En cet anniversaire de nos 12 ans, c’est le souvenir de tant d’images, de rencontres, d’alchimies et d’éruptions qui s’entremêlent en nos têtes, que la composition de son exposition ne pouvait que s’épanouir par ce même entremêlement.
A l’appel de ces souvenirs, dans la logique de ses entrelacements, c’est par celui de leurs corps, formes, gestes, médiums, que la Galerie Hors-Champs enfante l’agape artistique de sa nubilité.

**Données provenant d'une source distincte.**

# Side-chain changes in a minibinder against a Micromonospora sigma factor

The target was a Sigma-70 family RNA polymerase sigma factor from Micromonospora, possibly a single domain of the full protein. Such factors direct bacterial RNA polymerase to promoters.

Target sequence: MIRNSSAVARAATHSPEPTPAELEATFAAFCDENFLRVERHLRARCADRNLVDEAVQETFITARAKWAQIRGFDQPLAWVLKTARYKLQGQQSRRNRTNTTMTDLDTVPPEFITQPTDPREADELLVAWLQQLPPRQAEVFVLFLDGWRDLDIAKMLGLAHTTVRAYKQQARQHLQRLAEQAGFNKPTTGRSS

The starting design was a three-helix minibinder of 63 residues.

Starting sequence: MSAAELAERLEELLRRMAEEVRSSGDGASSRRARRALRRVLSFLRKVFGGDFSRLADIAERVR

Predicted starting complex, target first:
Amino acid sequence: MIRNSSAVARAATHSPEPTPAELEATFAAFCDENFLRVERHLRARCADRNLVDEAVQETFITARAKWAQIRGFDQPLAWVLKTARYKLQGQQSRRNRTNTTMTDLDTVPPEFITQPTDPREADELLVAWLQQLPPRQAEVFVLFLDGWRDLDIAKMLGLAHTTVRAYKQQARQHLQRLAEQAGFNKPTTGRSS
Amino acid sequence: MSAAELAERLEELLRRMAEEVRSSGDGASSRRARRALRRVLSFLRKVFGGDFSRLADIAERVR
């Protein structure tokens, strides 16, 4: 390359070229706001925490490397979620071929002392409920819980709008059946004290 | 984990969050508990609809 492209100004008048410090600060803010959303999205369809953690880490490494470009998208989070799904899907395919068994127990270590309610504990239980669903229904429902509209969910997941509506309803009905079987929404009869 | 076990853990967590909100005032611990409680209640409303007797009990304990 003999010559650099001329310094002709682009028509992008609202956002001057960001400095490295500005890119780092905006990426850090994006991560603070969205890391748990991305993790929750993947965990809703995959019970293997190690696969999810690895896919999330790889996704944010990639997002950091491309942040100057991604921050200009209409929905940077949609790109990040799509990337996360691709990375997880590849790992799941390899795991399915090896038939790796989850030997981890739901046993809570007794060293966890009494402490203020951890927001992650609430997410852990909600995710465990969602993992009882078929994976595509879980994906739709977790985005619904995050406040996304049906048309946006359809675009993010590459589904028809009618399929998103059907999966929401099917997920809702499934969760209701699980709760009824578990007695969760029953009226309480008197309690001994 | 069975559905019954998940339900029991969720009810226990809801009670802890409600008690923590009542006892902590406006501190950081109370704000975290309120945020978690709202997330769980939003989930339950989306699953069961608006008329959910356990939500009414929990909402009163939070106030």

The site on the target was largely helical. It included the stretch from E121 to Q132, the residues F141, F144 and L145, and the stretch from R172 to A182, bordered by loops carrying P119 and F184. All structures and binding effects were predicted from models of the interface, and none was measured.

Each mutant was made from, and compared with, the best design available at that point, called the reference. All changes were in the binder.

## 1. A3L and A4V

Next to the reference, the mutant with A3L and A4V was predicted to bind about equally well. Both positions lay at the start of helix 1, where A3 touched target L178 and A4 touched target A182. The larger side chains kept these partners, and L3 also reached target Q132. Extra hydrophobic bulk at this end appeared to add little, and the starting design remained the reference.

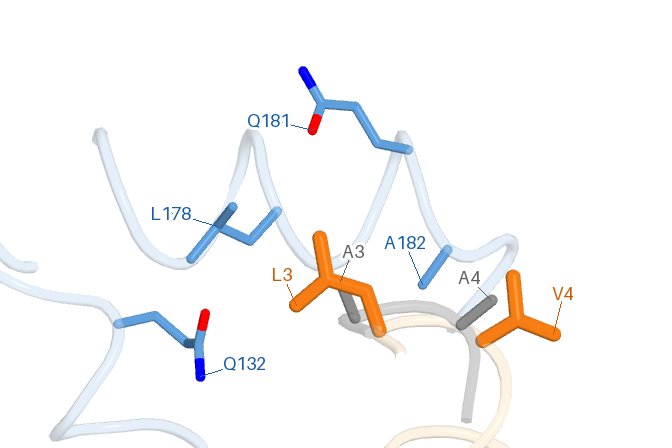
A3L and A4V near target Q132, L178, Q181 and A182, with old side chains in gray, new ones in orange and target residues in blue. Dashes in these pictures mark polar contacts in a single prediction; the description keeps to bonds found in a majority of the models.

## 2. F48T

La nubilité se définit par ce moment où l’on arrive à l’âge de se marier. Mais la monogamie n’est pas affaire de galerie, cette dernière portant toujours, en plus de ce qui la lie aux artistes, une troisième présence qui est celle des spectateurs. C’est peut-être avec un léger sens de provocation que l’exposition d’anniversaire se nomme « Partouze ». En ces temps où le désir en premier lieu ne s’exprime publiquement que par les témoignages d’oppression, il nous a semblé qu’une galerie pouvait aussi être un espace où il s’explore dans un dialogue de multiples voix chantonnant leur jouissance, leur mystère, la richesse de leurs mémoires.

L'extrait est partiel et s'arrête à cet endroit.